[Collected data entries]
·····
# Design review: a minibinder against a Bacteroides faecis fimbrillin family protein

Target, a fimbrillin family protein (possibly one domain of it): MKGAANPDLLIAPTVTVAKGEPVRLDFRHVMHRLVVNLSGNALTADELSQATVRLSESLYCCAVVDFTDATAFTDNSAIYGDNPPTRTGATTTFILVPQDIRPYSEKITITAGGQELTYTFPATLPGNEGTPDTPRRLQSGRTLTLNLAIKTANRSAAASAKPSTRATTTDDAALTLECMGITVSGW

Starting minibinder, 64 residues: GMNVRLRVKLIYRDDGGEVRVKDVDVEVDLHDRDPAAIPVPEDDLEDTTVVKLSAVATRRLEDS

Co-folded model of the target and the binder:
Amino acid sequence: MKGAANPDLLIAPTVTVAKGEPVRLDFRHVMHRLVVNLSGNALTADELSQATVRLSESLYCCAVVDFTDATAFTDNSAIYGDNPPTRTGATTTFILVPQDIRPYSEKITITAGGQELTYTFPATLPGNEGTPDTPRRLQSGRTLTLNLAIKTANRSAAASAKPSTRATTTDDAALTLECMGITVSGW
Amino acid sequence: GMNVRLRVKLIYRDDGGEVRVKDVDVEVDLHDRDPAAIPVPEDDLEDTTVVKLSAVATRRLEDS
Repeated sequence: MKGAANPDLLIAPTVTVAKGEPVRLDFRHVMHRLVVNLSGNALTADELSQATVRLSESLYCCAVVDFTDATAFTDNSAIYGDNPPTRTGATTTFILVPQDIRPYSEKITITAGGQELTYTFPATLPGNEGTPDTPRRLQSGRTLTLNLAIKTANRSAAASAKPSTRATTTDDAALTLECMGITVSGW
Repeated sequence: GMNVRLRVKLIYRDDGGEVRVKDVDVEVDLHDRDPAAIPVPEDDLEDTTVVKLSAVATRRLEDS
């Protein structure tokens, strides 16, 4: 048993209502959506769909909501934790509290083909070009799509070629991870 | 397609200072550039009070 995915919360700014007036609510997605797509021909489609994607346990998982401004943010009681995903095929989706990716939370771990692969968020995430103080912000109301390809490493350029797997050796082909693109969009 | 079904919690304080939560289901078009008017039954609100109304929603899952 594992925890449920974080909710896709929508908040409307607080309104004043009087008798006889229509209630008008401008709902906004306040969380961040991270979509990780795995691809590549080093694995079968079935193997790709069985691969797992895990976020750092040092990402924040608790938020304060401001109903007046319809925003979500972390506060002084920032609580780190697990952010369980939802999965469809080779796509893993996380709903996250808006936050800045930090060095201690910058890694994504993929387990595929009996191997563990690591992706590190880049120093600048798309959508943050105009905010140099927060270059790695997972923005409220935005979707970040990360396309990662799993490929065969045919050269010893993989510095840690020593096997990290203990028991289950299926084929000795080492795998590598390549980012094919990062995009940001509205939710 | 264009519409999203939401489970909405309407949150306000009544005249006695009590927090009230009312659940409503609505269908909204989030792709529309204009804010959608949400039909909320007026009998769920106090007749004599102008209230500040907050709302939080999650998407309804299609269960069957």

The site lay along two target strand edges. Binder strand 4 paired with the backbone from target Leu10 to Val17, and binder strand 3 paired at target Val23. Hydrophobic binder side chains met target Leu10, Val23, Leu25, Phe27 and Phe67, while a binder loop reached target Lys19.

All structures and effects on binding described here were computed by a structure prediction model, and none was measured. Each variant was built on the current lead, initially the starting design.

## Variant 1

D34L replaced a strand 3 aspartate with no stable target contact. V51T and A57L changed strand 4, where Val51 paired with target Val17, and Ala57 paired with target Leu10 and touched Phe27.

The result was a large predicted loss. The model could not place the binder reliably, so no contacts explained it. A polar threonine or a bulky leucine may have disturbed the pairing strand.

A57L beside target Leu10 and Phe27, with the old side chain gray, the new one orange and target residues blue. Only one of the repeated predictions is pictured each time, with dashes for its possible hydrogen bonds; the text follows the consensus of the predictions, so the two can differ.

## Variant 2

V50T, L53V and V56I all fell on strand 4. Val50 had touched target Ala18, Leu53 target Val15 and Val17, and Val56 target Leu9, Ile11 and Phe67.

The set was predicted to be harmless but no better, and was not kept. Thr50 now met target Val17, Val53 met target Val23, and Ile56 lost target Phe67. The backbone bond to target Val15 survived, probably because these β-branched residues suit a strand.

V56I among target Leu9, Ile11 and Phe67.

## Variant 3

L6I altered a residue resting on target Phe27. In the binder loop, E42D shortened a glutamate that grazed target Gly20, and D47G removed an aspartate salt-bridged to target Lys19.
·····
(Exercise details): Please transcribe each entry exactly, keeping every word as it is.

(Written answer):
# Design review: a minibinder against a Bacteroides faecis fimbrillin family protein

Target, a fimbrillin family protein (possibly one domain of it): MKGAANPDLLIAPTVTVAKGEPVRLDFRHVMHRLVVNLSGNALTADELSQATVRLSESLYCCAVVDFTDATAFTDNSAIYGDNPPTRTGATTTFILVPQDIRPYSEKITITAGGQELTYTFPATLPGNEGTPDTPRRLQSGRTLTLNLAIKTANRSAAASAKPSTRATTTDDAALTLECMGITVSGW

Starting minibinder, 64 residues: GMNVRLRVKLIYRDDGGEVRVKDVDVEVDLHDRDPAAIPVPEDDLEDTTVVKLSAVATRRLEDS

Co-folded model of the target and the binder:
Amino acid sequence: MKGAANPDLLIAPTVTVAKGEPVRLDFRHVMHRLVVNLSGNALTADELSQATVRLSESLYCCAVVDFTDATAFTDNSAIYGDNPPTRTGATTTFILVPQDIRPYSEKITITAGGQELTYTFPATLPGNEGTPDTPRRLQSGRTLTLNLAIKTANRSAAASAKPSTRATTTDDAALTLECMGITVSGW
Amino acid sequence: GMNVRLRVKLIYRDDGGEVRVKDVDVEVDLHDRDPAAIPVPEDDLEDTTVVKLSAVATRRLEDS
Repeated sequence: MKGAANPDLLIAPTVTVAKGEPVRLDFRHVMHRLVVNLSGNALTADELSQATVRLSESLYCCAVVDFTDATAFTDNSAIYGDNPPTRTGATTTFILVPQDIRPYSEKITITAGGQELTYTFPATLPGNEGTPDTPRRLQSGRTLTLNLAIKTANRSAAASAKPSTRATTTDDAALTLECMGITVSGW
Repeated sequence: GMNVRLRVKLIYRDDGGEVRVKDVDVEVDLHDRDPAAIPVPEDDLEDTTVVKLSAVATRRLEDS
């Protein structure tokens, strides 16, 4: 048993209502959506769909909501934790509290083909070009799509070629991870 | 397609200072550039009070 995915919360700014007036609510997605797509021909489609994607346990998982401004943010009681995903095929989706990716939370771990692969968020995430103080912000109301390809490493350029797997050796082909693109969009 | 079904919690304080939560289901078009008017039954609100109304929603899952 594992925890449920974080909710896709929508908040409307607080309104004043009087008798006889229509209630008008401008709902906004306040969380961040991270979509990780795995691809590549080093694995079968079935193997790709069985691969797992895990976020750092040092990402924040608790938020304060401001109903007046319809925003979500972390506060002084920032609580780190697990952010369980939802999965469809080779796509893993996380709903996250808006936050800045930090060095201690910058890694994504993929387990595929009996191997563990690591992706590190880049120093600048798309959508943050105009905010140099927060270059790695997972923005409220935005979707970040990360396309990662799993490929065969045919050269010893993989510095840690020593096997990290203990028991289950299926084929000795080492795998590598390549980012094919990062995009940001509205939710 | 264009519409999203939401489970909405309407949150306000009544005249006695009590927090009230009312659940409503609505269908909204989030792709529309204009804010959608949400039909909320007026009998769920106090007749004599102008209230500040907050709302939080999650998407309804299609269960069957």

The site lay along two target strand edges. Binder strand 4 paired with the backbone from target Leu10 to Val17, and binder strand 3 paired at target Val23. Hydrophobic binder side chains met target Leu10, Val23, Leu25, Phe27 and Phe67, while a binder loop reached target Lys19.

All structures and effects on binding described here were computed by a structure prediction model, and none was measured. Each variant was built on the current lead, initially the starting design.

## Variant 1

D34L replaced a strand 3 aspartate with no stable target contact. V51T and A57L changed strand 4, where Val51 paired with target Val17, and Ala57 paired with target Leu10 and touched Phe27.

The result was a large predicted loss. The model could not place the binder reliably, so no contacts explained it. A polar threonine or a bulky leucine may have disturbed the pairing strand.

A57L beside target Leu10 and Phe27, with the old side chain gray, the new one orange and target residues blue. Only one of the repeated predictions is pictured each time, with dashes for its possible hydrogen bonds; the text follows the consensus of the predictions, so the two can differ.

## Variant 2

V50T, L53V and V56I all fell on strand 4. Val50 had touched target Ala18, Leu53 target Val15 and Val17, and Val56 target Leu9, Ile11 and Phe67.

The set was predicted to be harmless but no better, and was not kept. Thr50 now met target Val17, Val53 met target Val23, and Ile56 lost target Phe67. The backbone bond to target Val15 survived, probably because these β-branched residues suit a strand.

V56I among target Leu9, Ile11 and Phe67.

## Variant 3

L6I altered a residue resting on target Phe27. In the binder loop, E42D shortened a glutamate that grazed target Gly20, and D47G removed an aspartate salt-bridged to target Lys19.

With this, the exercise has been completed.